*** Input material Section Begins ***

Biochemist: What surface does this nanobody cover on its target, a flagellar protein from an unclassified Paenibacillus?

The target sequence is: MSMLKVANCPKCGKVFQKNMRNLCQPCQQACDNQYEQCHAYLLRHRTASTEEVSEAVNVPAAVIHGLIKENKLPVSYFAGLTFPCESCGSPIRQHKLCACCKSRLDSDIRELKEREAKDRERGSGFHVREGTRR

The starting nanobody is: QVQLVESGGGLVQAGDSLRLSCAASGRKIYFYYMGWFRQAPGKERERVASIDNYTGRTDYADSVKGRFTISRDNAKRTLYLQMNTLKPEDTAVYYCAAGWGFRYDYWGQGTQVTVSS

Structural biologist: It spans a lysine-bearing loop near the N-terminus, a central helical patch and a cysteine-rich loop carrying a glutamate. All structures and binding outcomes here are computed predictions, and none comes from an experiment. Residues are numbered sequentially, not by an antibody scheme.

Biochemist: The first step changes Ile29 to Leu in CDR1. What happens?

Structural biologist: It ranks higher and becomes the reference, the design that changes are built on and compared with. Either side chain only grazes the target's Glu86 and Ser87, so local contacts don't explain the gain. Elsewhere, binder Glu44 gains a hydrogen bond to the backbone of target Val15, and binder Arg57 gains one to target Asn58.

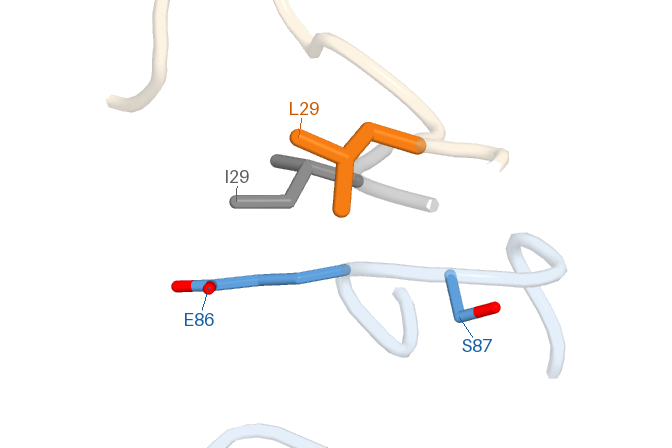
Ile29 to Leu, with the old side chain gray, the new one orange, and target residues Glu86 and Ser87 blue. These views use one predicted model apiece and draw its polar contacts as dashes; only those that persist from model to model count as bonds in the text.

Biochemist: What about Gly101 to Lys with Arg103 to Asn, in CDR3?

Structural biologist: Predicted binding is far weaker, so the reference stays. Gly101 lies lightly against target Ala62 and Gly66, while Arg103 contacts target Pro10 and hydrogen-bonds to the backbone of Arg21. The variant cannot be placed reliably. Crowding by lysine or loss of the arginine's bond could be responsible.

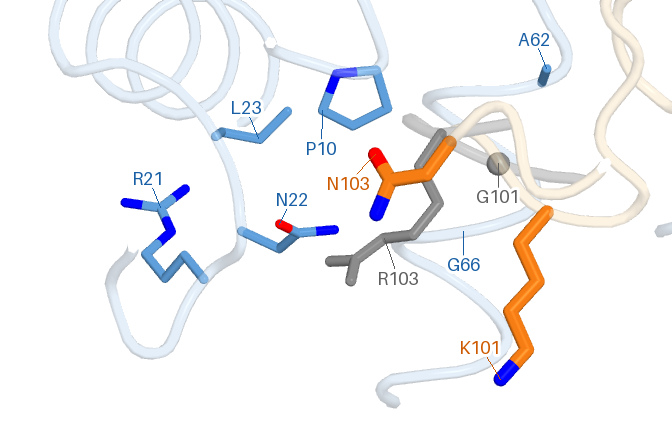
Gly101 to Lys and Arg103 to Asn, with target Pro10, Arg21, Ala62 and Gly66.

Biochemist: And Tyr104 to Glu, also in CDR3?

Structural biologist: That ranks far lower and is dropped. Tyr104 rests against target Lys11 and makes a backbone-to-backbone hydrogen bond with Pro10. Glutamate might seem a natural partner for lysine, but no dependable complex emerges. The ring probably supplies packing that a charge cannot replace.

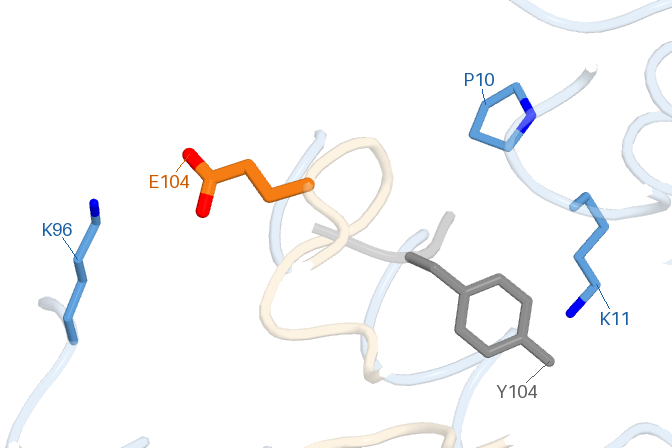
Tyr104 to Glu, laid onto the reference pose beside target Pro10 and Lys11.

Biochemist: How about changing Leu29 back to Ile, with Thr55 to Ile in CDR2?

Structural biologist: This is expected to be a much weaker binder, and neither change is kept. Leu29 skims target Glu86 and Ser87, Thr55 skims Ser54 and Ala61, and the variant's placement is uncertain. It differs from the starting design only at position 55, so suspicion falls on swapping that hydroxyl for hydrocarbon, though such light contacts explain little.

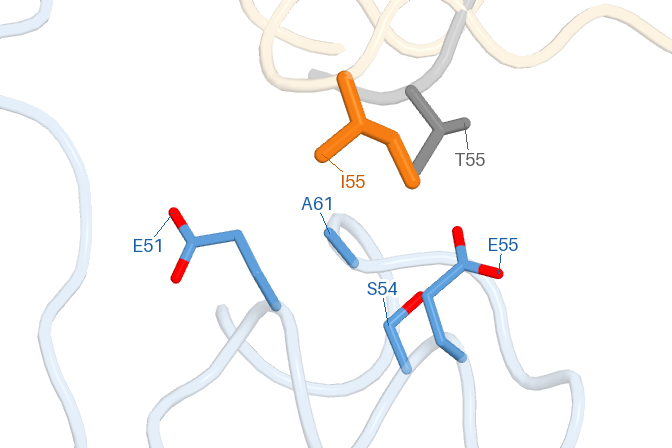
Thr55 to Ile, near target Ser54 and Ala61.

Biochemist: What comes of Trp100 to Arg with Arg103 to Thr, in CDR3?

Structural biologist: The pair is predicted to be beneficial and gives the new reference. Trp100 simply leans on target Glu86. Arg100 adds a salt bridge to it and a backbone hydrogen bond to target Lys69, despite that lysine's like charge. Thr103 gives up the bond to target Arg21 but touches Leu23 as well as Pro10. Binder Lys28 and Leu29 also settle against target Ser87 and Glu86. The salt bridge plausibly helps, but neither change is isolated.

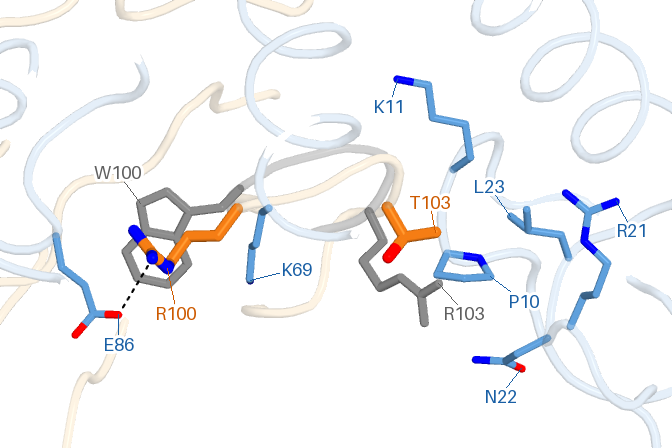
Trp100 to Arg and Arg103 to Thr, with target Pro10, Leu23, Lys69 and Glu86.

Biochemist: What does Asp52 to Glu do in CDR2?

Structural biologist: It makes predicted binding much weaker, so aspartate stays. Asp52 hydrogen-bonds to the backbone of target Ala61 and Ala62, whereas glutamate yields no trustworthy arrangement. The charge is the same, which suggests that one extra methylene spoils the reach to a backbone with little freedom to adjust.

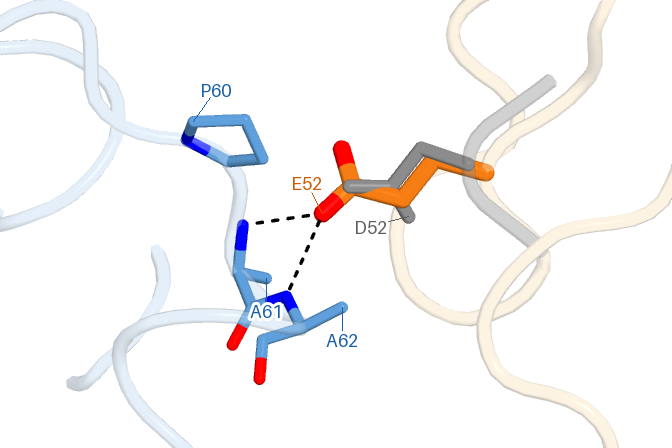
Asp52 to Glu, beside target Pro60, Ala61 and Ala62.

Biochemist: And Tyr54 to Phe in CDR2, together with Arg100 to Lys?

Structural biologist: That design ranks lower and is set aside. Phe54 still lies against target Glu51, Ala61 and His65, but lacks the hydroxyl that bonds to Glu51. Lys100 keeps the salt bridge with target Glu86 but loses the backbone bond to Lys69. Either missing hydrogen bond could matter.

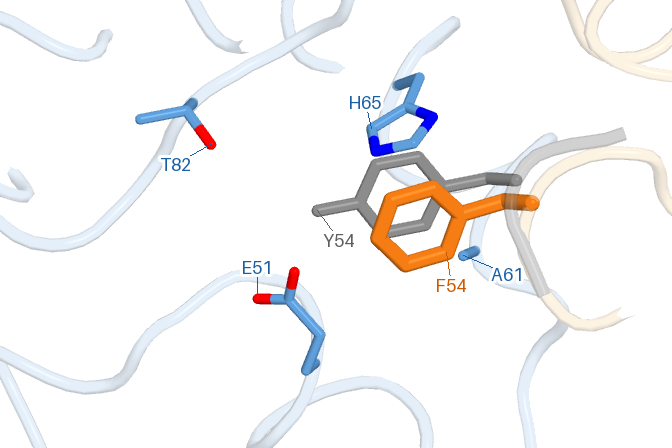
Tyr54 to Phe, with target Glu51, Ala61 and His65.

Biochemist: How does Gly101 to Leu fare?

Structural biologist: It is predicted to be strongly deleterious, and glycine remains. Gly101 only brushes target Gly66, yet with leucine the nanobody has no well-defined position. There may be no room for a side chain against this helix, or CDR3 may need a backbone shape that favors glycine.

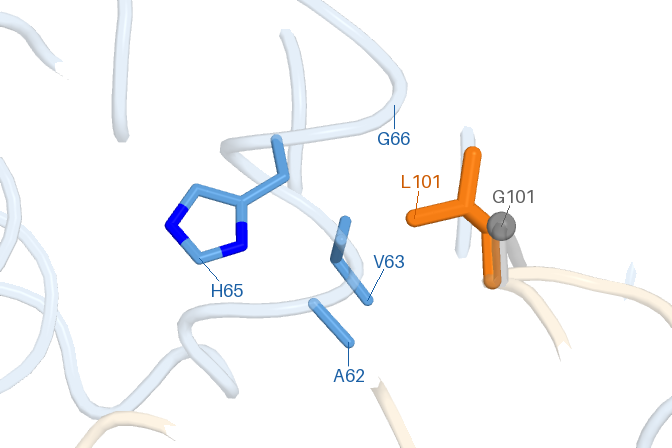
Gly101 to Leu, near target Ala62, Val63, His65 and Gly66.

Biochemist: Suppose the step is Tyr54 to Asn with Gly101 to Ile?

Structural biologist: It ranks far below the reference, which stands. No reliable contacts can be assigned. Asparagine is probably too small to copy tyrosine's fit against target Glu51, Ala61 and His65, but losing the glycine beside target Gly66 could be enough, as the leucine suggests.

*** Input material Section Ends ***

Work instruction → From the first line of the listing above through the line that contains "The target sequence", retype every line exactly, and write nothing else.

Your solution →
Biochemist: What surface does this nanobody cover on its target, a flagellar protein from an unclassified Paenibacillus?

The target sequence is: MSMLKVANCPKCGKVFQKNMRNLCQPCQQACDNQYEQCHAYLLRHRTASTEEVSEAVNVPAAVIHGLIKENKLPVSYFAGLTFPCESCGSPIRQHKLCACCKSRLDSDIRELKEREAKDRERGSGFHVREGTRR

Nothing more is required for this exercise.